O pior começava exatamente após a merda sair, pois me apercebi que não havia levado papel para a devida faxina bundal… respirei fundo coloquei minha criatividade para o momento e lembrei das meias escondidas pelos sapatos que usava e as transformei em material de higienização, pois as folhas dos arbustos que serviam como paredes para proteger-me de olhares indesejados, eram poucas e pequenas, se as usasse iria ser um desastre total, pois não havia água para lavar as mãos.
Voltando ao carro, com a cara de desconfiado, pois além de Daniel, o motorista, seguiam para Natal, mais três passageiros, e quando me acomodo na cadeira do veículo, Daniel mostrou, amigo você não levou papel, e aí? olhei para ele e disse olhe os meus pés! Daniel caiu na risada ligou o carro e seguimos viagem.

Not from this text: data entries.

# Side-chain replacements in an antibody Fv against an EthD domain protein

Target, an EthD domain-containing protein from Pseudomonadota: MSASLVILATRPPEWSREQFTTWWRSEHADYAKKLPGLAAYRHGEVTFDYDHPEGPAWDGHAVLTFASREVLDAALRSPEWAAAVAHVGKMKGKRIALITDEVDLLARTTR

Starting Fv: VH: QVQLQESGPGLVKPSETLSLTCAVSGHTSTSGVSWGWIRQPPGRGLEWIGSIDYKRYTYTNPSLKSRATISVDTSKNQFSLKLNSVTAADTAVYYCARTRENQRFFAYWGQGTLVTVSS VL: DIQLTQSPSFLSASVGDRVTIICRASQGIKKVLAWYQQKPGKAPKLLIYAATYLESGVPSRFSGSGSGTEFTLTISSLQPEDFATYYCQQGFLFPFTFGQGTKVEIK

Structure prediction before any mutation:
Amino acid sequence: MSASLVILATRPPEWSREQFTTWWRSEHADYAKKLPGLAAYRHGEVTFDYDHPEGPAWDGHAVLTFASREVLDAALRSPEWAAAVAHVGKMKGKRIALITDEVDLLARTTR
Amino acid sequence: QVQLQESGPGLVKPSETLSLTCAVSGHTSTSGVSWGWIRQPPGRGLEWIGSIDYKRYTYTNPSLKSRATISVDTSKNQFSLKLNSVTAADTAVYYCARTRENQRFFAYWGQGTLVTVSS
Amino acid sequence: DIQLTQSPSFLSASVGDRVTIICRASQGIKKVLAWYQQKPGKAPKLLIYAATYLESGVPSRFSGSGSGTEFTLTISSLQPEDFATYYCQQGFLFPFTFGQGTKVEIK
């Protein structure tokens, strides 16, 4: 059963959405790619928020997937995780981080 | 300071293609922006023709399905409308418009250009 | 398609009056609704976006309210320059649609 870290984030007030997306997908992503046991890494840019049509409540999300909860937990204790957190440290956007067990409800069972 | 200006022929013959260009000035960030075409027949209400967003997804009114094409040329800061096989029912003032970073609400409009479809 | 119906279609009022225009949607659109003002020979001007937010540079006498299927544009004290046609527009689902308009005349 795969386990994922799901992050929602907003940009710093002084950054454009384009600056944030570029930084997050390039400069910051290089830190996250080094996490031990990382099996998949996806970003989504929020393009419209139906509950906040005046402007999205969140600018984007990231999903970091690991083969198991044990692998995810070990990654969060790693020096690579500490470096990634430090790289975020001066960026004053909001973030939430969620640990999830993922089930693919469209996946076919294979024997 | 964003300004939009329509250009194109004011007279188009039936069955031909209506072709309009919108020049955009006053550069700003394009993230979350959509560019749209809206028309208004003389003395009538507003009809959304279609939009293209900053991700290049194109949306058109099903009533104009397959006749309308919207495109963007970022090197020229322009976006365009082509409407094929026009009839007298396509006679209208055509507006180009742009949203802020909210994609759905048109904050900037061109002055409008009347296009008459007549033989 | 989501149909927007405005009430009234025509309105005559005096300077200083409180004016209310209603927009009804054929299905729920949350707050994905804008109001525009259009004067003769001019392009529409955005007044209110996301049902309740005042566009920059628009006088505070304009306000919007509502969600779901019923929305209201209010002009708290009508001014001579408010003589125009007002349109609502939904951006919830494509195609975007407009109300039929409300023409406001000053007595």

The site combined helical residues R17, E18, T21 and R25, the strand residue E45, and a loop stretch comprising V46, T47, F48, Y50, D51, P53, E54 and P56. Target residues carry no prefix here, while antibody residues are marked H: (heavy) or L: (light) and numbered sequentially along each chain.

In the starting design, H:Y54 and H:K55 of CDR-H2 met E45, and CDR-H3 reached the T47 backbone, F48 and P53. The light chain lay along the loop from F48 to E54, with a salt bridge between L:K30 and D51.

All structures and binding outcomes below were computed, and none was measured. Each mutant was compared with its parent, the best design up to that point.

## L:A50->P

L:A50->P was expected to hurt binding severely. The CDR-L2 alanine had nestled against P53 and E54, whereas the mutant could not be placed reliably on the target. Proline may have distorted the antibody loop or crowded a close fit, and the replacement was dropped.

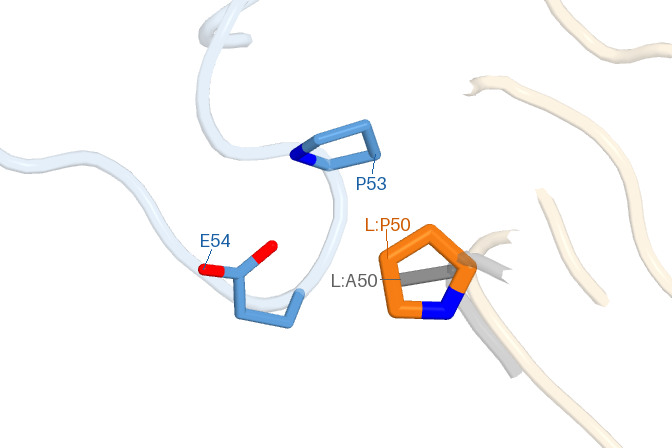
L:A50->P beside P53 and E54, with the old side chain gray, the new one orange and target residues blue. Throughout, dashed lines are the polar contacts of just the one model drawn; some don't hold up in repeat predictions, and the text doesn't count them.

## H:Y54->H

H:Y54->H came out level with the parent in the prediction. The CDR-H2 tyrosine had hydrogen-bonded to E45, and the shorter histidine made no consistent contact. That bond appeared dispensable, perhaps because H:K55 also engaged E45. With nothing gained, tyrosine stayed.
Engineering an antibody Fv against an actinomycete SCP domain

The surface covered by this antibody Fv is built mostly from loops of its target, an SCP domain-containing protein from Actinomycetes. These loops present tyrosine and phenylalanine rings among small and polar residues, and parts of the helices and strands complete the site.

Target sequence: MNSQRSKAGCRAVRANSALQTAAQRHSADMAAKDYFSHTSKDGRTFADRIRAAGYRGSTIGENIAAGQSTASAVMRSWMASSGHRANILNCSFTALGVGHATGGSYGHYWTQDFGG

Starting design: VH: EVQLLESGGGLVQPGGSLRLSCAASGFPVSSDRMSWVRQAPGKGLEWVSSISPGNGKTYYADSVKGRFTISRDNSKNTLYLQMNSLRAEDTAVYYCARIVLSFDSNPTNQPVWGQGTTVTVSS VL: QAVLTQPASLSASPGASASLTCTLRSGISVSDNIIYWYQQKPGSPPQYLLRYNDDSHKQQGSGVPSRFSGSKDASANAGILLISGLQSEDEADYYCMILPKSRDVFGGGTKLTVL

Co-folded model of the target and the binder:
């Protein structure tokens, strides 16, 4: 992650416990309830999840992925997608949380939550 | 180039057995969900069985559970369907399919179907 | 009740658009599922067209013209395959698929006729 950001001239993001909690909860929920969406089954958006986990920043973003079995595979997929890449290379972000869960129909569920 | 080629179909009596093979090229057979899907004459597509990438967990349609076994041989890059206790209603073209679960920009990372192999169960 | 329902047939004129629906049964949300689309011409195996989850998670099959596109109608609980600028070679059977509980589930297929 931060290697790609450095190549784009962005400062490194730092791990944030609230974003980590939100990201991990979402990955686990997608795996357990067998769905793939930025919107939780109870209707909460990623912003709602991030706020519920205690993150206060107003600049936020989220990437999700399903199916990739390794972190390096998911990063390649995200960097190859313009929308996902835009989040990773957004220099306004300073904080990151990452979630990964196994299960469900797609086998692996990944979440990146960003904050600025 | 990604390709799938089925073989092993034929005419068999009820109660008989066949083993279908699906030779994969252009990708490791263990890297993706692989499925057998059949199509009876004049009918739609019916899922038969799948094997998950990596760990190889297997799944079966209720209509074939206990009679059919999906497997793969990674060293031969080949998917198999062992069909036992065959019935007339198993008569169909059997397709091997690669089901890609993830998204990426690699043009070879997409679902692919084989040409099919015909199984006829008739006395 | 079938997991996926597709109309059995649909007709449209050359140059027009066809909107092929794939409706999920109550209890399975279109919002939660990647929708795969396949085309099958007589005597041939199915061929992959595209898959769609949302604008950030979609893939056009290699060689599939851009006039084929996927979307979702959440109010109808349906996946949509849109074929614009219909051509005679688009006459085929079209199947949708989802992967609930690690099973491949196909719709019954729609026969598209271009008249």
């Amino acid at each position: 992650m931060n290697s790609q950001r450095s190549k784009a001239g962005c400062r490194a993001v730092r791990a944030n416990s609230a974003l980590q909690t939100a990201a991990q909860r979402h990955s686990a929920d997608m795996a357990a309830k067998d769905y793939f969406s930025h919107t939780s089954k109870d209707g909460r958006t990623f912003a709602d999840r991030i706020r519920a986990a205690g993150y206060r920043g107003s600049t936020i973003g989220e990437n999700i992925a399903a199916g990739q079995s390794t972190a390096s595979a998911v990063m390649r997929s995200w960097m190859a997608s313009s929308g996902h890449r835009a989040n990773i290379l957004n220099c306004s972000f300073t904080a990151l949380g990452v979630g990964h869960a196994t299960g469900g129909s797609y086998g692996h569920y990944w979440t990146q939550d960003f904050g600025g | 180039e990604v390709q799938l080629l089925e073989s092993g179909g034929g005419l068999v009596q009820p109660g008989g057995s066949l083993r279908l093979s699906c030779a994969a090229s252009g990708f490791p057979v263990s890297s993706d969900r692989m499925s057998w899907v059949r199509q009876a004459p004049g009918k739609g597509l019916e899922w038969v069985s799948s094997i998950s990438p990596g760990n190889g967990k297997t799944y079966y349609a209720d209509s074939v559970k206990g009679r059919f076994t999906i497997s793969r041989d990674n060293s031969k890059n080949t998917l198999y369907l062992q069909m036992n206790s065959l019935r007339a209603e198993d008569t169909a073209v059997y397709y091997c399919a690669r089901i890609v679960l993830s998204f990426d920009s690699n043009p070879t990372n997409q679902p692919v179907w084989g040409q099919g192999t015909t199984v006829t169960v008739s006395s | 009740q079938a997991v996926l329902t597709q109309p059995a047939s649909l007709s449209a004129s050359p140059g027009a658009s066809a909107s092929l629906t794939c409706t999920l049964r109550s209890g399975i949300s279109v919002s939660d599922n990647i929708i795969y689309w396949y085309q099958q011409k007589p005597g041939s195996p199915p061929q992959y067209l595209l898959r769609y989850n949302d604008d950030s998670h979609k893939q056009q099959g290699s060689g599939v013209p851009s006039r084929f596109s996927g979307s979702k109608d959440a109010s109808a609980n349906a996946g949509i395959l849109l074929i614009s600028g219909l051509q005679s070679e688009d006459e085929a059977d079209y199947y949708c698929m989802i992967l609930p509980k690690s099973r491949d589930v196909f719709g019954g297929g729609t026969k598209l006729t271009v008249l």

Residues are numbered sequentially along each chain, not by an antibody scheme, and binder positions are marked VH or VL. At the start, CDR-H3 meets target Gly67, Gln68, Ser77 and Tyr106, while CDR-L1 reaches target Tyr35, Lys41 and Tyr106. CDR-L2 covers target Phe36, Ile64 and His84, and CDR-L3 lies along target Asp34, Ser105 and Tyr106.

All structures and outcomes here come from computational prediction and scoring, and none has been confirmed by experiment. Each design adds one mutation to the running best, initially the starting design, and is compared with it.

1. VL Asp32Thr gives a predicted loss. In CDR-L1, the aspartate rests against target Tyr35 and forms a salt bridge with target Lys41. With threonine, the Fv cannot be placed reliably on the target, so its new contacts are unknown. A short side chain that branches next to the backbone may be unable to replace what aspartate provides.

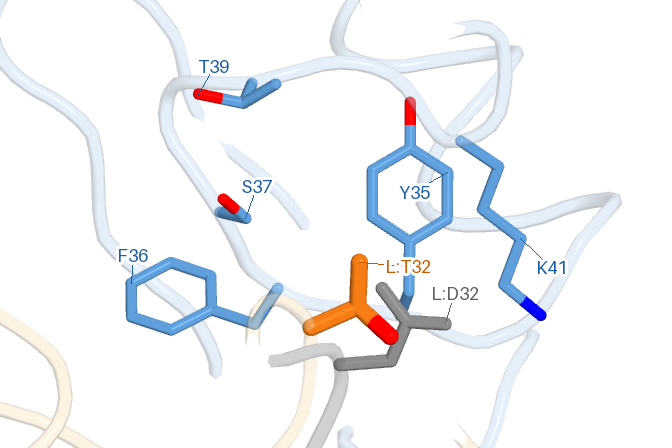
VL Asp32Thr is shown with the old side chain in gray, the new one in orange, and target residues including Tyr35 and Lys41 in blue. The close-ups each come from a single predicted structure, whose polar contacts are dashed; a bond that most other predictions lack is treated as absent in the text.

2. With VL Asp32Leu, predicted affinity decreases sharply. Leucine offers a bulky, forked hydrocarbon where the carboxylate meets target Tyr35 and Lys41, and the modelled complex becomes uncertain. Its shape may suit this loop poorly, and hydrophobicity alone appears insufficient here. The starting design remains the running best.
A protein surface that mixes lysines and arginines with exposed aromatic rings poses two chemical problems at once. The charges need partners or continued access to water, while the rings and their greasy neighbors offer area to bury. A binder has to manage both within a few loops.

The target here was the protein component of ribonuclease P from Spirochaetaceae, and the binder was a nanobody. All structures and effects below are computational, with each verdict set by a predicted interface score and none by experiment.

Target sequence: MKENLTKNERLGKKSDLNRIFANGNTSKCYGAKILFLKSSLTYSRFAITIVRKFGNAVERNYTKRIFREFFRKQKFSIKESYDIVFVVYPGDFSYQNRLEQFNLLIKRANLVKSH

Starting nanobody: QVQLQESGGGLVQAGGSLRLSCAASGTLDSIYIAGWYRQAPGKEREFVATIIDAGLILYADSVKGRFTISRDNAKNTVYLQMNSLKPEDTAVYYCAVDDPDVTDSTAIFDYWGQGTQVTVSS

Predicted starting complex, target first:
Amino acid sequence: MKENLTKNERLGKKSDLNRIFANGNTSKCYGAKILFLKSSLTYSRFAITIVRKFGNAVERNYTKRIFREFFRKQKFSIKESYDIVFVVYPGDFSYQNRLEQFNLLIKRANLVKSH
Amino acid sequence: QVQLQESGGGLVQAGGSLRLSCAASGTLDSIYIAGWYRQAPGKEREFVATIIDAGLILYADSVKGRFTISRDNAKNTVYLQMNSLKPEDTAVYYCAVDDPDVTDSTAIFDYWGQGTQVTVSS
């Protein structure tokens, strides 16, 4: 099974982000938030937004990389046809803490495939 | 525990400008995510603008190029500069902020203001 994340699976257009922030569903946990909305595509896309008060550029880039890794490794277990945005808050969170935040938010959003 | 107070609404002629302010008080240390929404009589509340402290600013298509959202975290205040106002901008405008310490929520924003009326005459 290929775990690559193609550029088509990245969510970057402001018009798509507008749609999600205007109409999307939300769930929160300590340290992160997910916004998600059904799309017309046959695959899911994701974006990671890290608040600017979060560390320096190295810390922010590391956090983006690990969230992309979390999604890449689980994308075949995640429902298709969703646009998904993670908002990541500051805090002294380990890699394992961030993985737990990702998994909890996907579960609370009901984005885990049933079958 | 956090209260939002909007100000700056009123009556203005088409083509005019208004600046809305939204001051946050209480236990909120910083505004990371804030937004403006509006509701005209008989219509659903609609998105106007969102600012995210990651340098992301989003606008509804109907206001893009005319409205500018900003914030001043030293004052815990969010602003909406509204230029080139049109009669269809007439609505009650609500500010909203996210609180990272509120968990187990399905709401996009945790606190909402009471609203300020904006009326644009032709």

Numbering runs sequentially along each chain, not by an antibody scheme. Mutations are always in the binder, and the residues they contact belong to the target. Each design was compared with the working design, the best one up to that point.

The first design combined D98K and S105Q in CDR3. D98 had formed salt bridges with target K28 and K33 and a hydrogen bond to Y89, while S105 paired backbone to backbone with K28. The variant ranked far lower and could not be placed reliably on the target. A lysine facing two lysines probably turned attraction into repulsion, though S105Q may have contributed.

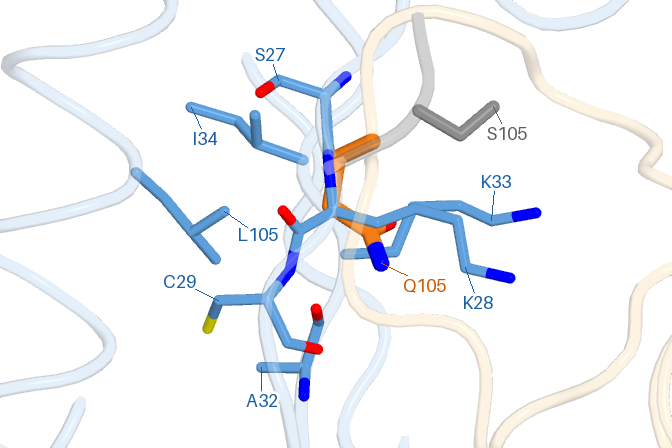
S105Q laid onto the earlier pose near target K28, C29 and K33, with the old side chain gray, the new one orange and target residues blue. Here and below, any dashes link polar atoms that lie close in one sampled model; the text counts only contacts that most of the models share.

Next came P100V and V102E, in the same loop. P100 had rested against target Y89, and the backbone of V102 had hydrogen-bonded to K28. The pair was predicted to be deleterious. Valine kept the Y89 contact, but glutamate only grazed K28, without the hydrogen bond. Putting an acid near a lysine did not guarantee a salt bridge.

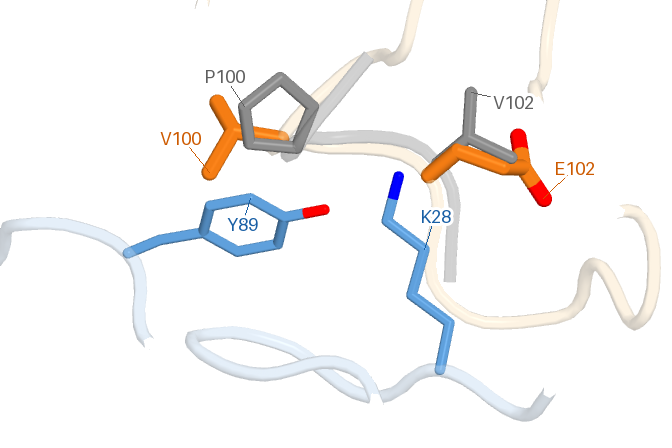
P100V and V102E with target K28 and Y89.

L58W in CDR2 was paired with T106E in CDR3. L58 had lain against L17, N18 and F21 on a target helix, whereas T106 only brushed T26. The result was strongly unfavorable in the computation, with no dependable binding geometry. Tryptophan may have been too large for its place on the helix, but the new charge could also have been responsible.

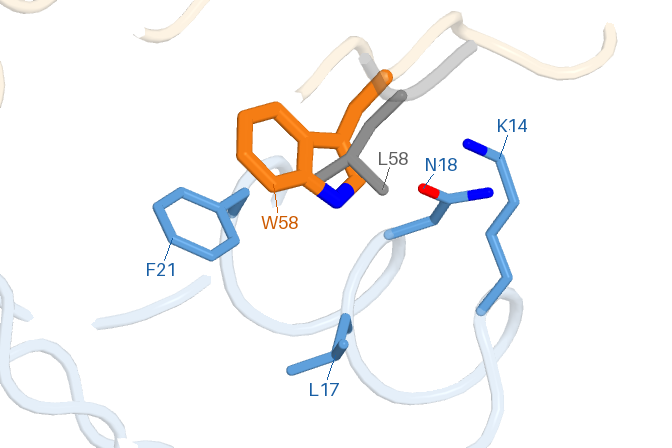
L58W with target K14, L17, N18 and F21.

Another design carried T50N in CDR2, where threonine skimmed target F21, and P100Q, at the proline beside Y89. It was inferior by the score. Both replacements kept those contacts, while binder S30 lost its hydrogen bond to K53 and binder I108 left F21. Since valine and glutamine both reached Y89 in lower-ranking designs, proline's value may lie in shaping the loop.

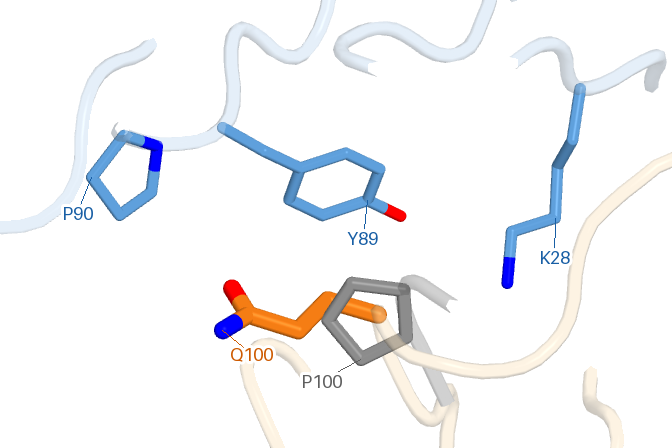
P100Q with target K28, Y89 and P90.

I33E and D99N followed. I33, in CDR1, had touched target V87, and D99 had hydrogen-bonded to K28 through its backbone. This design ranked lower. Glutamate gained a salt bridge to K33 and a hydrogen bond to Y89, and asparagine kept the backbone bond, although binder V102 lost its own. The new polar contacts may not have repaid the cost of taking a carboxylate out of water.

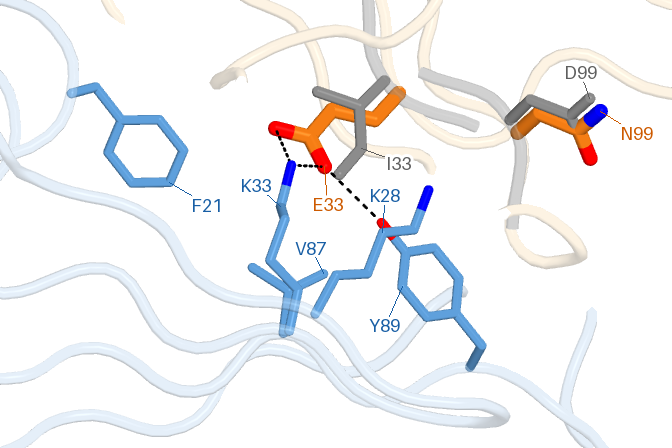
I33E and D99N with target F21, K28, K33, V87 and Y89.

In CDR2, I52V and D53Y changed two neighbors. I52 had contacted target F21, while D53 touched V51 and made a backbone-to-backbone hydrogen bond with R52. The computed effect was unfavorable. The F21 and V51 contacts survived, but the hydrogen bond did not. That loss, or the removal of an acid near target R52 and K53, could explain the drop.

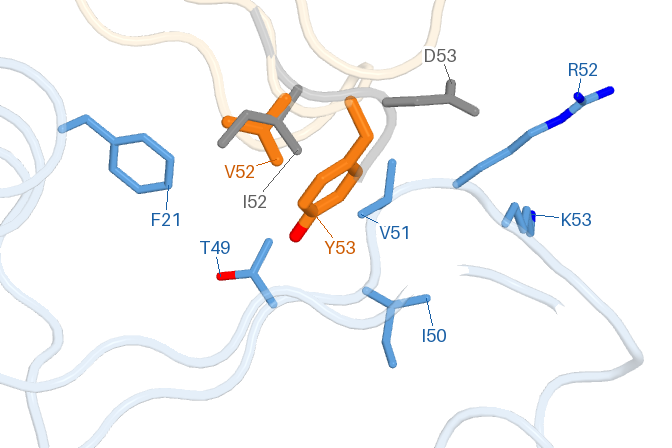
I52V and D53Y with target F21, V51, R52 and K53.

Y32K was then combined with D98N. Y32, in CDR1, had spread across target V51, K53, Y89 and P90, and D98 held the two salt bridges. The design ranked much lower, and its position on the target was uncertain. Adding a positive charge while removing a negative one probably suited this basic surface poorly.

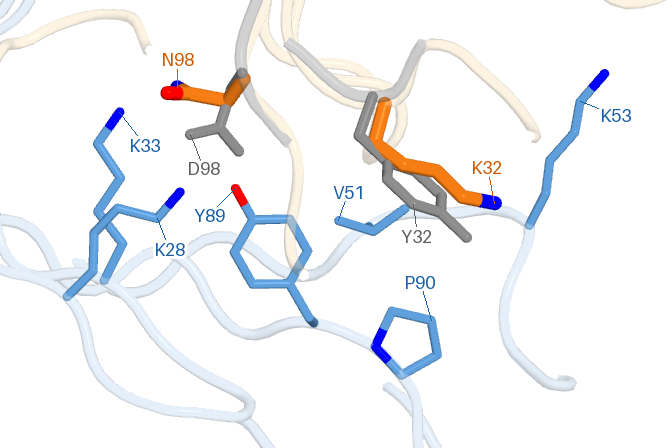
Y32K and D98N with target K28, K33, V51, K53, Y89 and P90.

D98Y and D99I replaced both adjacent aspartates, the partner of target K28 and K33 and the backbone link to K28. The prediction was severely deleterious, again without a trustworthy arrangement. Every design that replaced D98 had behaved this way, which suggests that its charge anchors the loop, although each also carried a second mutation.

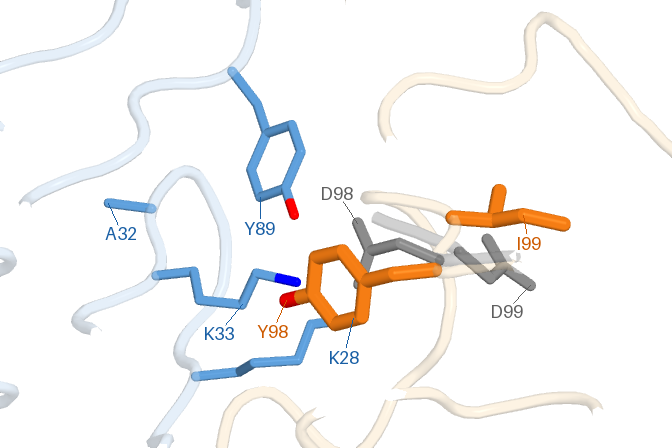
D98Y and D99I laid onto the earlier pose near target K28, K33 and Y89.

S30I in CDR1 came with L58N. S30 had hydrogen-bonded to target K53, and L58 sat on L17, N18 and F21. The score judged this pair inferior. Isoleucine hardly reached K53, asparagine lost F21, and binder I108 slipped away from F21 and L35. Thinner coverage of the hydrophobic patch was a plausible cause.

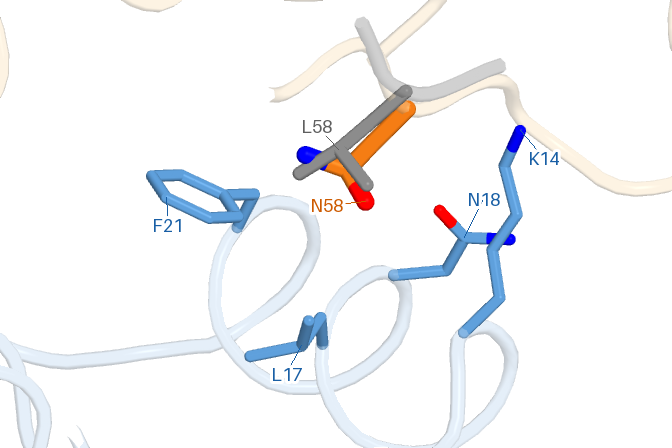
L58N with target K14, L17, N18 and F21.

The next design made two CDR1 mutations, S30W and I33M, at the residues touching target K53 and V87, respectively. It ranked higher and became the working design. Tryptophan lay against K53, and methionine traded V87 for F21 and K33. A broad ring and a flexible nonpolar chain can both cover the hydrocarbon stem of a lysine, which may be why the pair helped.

Pra completar minha cagada iniciada em Lajes, ao aproximarmos do município de Santa Maria, as benditas pontadas no pé da barriga voltaram e com mais força, novamente solicitei para Daniel parar o carro, ele se fez de rogado, parou prontamente, a carreira foi mais rápida e novamente sem levar o papel, depois de mais poucos e merda, novamente usei da criatividade e foi embora a cueca.
Voltando ao carro, já sentado e pedindo desculpas aos meus companheiros de viagem, foi aí que Daniel me perguntou pelo bendito papel higiênico, e desta vez apenas olhei pra ele e falei, amigo siga a viagem com mais velocidade, se não eu vou chegar nu em Natal! neste momento todos riram, e eu falei pra Daniel, amigo eu saí de Mossoró pronto pra ir direto pra Assembléia Legislativa, mais me deixa no apartamento pois preciso me recompor para poder trabalhar.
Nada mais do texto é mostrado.